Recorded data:
====
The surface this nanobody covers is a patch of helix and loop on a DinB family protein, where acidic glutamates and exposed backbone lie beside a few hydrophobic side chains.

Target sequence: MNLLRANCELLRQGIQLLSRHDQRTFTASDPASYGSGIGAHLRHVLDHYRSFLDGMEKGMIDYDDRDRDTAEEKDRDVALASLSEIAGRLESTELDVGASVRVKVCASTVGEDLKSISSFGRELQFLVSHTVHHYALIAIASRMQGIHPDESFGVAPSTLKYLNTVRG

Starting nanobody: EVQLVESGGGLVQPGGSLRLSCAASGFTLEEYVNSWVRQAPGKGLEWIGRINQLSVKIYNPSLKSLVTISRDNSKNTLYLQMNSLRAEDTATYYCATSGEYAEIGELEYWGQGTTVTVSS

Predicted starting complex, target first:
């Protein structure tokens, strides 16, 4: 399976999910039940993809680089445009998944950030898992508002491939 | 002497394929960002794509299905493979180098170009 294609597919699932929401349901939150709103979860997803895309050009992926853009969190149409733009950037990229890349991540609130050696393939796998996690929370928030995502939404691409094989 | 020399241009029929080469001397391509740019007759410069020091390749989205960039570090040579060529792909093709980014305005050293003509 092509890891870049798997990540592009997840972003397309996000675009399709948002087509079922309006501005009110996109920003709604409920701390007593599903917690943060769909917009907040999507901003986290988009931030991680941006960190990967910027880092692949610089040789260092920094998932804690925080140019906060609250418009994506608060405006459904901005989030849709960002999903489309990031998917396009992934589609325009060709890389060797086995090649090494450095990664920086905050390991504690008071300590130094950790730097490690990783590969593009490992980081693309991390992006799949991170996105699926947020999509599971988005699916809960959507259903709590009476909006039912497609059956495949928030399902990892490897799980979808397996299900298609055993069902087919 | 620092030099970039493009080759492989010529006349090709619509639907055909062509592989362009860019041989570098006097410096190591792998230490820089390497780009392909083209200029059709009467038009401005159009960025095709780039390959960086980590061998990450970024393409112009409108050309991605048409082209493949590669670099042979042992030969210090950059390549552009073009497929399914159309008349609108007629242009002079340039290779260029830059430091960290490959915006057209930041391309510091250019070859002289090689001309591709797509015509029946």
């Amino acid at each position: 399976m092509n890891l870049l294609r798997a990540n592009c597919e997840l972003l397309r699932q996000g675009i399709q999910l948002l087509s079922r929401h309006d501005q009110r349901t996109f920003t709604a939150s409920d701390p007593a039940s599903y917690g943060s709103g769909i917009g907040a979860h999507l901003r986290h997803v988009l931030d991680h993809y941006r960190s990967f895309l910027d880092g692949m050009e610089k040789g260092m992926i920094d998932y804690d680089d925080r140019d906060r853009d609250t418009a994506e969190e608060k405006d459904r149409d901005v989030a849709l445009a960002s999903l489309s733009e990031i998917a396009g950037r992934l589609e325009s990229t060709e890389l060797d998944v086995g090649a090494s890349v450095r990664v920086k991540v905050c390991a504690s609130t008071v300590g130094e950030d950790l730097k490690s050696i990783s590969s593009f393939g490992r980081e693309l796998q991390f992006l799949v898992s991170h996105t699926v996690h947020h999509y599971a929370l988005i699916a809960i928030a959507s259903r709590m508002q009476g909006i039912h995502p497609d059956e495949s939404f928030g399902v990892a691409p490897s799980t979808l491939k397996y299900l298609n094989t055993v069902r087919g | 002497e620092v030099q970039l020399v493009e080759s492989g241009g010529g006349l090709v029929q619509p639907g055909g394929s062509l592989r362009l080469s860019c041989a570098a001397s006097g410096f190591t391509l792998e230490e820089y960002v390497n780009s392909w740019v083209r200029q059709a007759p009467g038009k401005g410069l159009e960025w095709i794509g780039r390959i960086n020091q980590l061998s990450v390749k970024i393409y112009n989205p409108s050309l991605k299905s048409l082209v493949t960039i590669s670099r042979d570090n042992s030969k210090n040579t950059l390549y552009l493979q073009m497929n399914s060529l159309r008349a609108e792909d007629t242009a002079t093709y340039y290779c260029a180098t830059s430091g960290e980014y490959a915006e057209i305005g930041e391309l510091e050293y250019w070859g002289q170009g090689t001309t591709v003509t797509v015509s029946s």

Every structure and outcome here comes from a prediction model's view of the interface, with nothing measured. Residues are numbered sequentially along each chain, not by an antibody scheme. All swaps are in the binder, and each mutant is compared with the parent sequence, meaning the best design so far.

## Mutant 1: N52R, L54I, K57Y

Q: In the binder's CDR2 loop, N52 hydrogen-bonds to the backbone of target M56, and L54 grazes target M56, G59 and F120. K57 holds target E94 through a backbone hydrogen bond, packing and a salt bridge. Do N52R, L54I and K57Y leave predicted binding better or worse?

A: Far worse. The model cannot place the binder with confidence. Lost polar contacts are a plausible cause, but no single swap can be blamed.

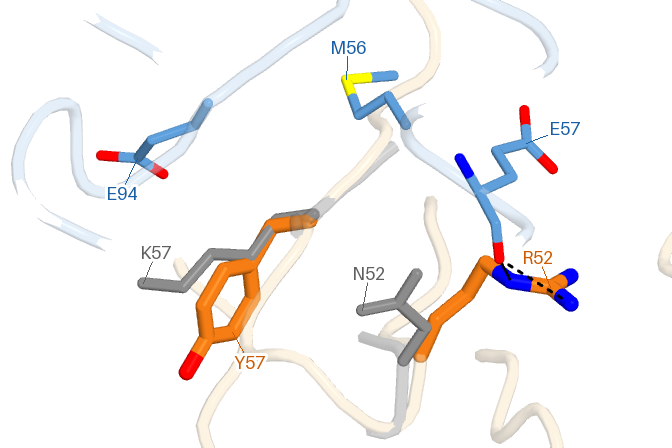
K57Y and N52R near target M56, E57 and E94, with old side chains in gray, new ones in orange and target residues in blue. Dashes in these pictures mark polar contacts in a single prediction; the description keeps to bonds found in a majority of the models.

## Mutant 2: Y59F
====
# [TASK ITEM]
Set down, exactly as they appear above, all lines from the one that has "## Mutant 1: N52R, L54I, K57Y" down to the one that has "A: Far worse.", including those two and no others.

# [EXERCISE SOLUTION]
## Mutant 1: N52R, L54I, K57Y

Q: In the binder's CDR2 loop, N52 hydrogen-bonds to the backbone of target M56, and L54 grazes target M56, G59 and F120. K57 holds target E94 through a backbone hydrogen bond, packing and a salt bridge. Do N52R, L54I and K57Y leave predicted binding better or worse?

A: Far worse. The model cannot place the binder with confidence. Lost polar contacts are a plausible cause, but no single swap can be blamed.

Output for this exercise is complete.